### TASK DATA
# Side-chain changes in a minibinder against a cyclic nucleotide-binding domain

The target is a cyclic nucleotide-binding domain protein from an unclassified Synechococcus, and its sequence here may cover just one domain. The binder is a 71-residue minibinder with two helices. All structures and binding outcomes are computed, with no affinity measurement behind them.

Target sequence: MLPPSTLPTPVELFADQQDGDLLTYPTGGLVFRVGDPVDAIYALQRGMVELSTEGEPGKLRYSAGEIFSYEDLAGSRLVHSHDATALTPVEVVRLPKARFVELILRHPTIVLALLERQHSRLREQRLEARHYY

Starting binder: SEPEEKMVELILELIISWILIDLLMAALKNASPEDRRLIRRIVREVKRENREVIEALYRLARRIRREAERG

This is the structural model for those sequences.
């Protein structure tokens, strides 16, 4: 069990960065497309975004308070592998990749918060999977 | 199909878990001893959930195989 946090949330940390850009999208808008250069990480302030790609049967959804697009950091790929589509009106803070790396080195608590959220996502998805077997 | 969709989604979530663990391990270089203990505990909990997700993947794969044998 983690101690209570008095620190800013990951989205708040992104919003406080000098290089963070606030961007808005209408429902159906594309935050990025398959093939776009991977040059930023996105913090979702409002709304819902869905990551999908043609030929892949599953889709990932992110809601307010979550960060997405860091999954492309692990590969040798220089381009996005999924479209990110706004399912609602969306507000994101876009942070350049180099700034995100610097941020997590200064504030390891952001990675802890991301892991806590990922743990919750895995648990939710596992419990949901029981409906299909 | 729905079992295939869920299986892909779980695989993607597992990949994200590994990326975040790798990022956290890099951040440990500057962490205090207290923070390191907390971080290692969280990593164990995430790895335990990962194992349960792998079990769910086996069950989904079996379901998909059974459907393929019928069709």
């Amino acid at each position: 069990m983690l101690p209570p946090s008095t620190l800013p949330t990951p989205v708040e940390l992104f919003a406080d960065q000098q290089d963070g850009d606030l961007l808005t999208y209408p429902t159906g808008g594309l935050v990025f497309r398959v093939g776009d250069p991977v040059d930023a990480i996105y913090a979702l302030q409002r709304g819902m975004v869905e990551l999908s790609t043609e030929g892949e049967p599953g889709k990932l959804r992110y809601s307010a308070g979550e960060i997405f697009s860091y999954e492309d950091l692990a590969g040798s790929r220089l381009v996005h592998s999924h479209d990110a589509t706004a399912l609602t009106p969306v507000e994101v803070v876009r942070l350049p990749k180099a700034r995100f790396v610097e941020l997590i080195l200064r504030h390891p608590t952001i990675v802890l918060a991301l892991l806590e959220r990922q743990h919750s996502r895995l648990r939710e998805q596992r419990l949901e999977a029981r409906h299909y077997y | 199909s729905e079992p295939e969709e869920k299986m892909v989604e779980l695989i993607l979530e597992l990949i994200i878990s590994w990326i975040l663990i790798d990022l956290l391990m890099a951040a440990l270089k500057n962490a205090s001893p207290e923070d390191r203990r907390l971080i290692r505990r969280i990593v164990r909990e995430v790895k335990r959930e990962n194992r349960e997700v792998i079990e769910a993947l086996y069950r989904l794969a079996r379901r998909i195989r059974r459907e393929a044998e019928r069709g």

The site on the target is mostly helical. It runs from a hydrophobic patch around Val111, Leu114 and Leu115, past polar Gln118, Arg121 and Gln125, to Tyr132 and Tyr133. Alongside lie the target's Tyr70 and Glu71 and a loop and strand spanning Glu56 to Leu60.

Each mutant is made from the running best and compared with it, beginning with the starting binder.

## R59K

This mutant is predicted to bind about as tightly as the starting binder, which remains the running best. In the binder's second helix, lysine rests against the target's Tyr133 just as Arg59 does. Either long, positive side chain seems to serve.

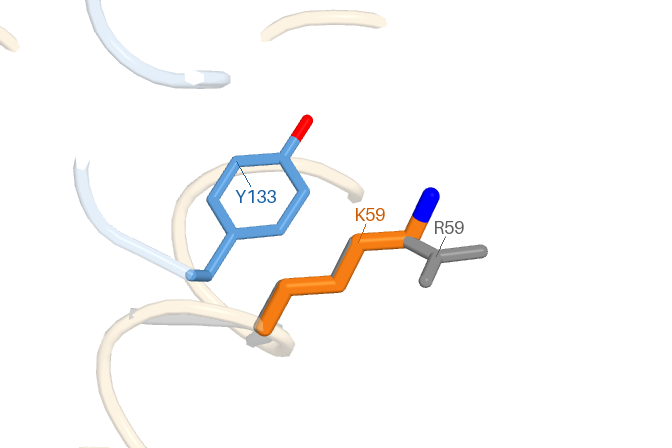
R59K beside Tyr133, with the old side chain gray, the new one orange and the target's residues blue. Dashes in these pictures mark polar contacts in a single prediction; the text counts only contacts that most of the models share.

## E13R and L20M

### TASK DIRECTIONS
Look for the string "This" in the entries above. Copy every line that has it.

### TASK SOLUTION
This is the structural model for those sequences.
This mutant is predicted to bind about as tightly as the starting binder, which remains the running best. In the binder's second helix, lysine rests against the target's Tyr133 just as Arg59 does. Either long, positive side chain seems to serve.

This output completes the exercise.